本文原载于《财新周刊》2019年第47期,发表于2019年12月09日 芯片制造业密集的江苏省,越发显得拥挤不堪。三年前,GDP全省倒数第三的苏北小城淮安也想加入这支“造芯”大军。2019年,投资额高达450亿元的德淮半导体项目陷入断粮危机。
夏绍曾是德淮半导体的创始人。2015年,他从一众地方政府中选中淮安,投建图像传感器(CIS)芯片设计和制造项目。淮安政府承诺出资60亿元,夏绍曾则负责引入一期投资的另外60亿元。
CIS芯片是各类消费和产业用摄像头内的关键核心零部件,市场需求大,2019年甚至出现中高低端产品全线市场缺货的情况。按计划,德淮本应在2018年上线产能,当年量产进入市场。
然而,今年10月底,财新记者在德淮的厂房内只看到57台塑料薄膜覆盖的设备。距离凑齐一条产线,夏绍曾还缺少超过100台制造设备。
工程延宕原因简单:没钱。淮安市政府兑现出资30多亿元后,夏绍曾引入的社会资本仅有数亿元。无论政府还是企业,都无法兑现原定的60亿元启动资金。
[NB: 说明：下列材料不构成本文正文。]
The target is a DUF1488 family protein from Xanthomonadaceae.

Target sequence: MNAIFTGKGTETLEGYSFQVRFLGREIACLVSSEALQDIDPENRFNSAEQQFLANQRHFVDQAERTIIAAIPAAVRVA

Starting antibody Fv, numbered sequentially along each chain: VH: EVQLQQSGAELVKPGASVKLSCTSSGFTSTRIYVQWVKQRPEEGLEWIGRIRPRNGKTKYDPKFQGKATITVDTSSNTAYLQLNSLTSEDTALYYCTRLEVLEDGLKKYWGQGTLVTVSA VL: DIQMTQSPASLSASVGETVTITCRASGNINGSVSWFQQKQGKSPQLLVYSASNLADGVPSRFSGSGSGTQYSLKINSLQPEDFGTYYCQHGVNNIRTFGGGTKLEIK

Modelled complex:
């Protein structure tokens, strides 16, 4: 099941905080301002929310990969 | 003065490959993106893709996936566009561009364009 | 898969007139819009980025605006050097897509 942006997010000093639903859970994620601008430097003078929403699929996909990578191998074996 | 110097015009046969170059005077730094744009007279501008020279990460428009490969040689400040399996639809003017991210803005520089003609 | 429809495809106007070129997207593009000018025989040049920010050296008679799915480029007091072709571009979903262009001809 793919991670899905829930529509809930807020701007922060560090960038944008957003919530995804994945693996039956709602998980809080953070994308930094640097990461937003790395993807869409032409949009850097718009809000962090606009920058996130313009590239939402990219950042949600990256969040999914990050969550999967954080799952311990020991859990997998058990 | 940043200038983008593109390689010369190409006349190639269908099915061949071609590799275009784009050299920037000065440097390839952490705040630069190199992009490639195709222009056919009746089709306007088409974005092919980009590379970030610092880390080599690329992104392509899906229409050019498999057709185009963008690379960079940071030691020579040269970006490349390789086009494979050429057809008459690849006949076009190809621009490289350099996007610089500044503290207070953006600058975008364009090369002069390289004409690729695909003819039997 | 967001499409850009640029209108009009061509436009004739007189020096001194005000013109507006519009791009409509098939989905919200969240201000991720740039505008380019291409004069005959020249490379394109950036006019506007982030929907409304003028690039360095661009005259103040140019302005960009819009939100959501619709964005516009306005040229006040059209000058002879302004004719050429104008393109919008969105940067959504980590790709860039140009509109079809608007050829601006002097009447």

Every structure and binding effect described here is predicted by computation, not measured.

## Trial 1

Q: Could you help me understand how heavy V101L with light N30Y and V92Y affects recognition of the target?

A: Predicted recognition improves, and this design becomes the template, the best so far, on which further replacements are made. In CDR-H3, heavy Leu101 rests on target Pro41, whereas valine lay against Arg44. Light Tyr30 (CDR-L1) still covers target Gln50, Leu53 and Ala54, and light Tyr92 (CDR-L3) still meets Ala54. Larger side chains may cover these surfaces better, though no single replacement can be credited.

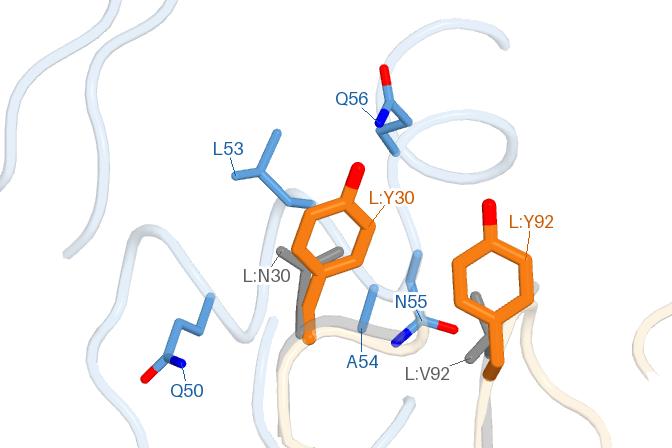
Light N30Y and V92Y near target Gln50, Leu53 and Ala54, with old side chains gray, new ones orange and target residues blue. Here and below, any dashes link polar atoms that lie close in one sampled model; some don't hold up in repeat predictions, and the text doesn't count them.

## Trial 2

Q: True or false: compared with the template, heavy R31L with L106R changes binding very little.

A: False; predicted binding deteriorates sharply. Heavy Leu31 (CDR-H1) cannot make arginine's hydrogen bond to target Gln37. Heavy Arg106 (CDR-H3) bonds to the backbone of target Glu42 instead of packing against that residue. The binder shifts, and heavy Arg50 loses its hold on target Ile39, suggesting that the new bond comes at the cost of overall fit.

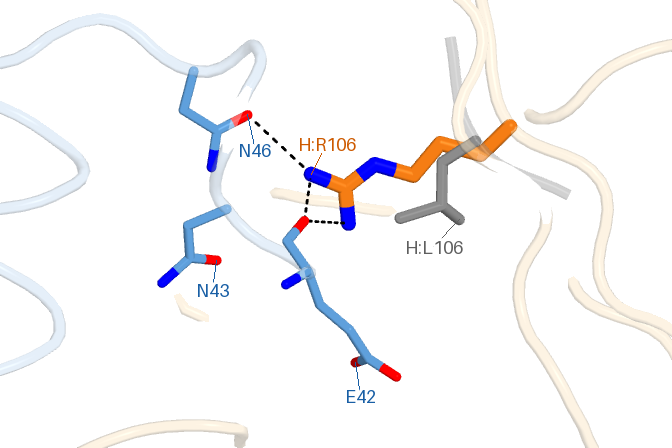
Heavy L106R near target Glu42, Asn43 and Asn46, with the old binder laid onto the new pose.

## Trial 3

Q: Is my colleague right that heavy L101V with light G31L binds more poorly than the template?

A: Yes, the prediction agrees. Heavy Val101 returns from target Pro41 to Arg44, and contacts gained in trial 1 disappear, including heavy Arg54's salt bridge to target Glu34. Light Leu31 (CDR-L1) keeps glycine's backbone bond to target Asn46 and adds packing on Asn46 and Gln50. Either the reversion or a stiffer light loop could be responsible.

“德淮在产业链里没有竞争优势,从上海出发到淮安开车都得五个小时,还没通高铁,只有一个小机场。”一位“国”字头的芯片投资基金负责人在考察淮安后不无感慨,“地方政府低估了一个芯片项目的投入,以淮安的财力养不起芯片。”
淮安的德淮在新一轮中国芯片投资热中并非孤例。过去几年,伴随着中国两大通信设备厂商中兴、华为接连遭遇美国禁运,中国“缺芯”之痛引发热议。芯片投资大、周期长、价值导向上“又红又专”,迅速成为地方政府人见人爱、遍地开花的项目。
芯片行业链条很长,可分为设计、制造、封装测试以及设备和材料等环节,设备和材料为支持环节,以淮安选择的制造项目最难。芯片制造项目是一条“没有尽头的高速公路”,从建厂、流片(即产线打通,进行试生产)、产能爬坡,到最后商业化,投资动辄百亿元。更重要的是,芯片产业不断演进,还需要持续的巨额研发投入。
芯片制造的建设期一般需要两到三年,建设完成到流片需要约一年时间,产能爬坡到商业化量产还需一段时间,运营期则需十年以上。“地方政府得有实力、有决心、还要懂,才有可能做成一条半导体生产线。”前述“国”字头基金负责人说。
自2014年6月国家层面发布《国家集成电路产业发展推进纲要》至今,据财新记者统计,共有50多个规模较大的芯片项目在江苏、四川、重庆、福建、广东、山东、浙江、湖南、甘肃等地上马,以制造类项目为主。以各自号称的投资规模计,单个项目平均投资额超300亿元,总计划投资额超过1.7万亿元。
自2014年6月国家层面发布《国家集成电路产业发展推进纲要》至今,据财新记者统计,共有 50 多个规模较大的芯片项目在江苏、四川、重庆、福建、广东、山东、浙江、湖南、甘肃等地上马,以制造类项目为主。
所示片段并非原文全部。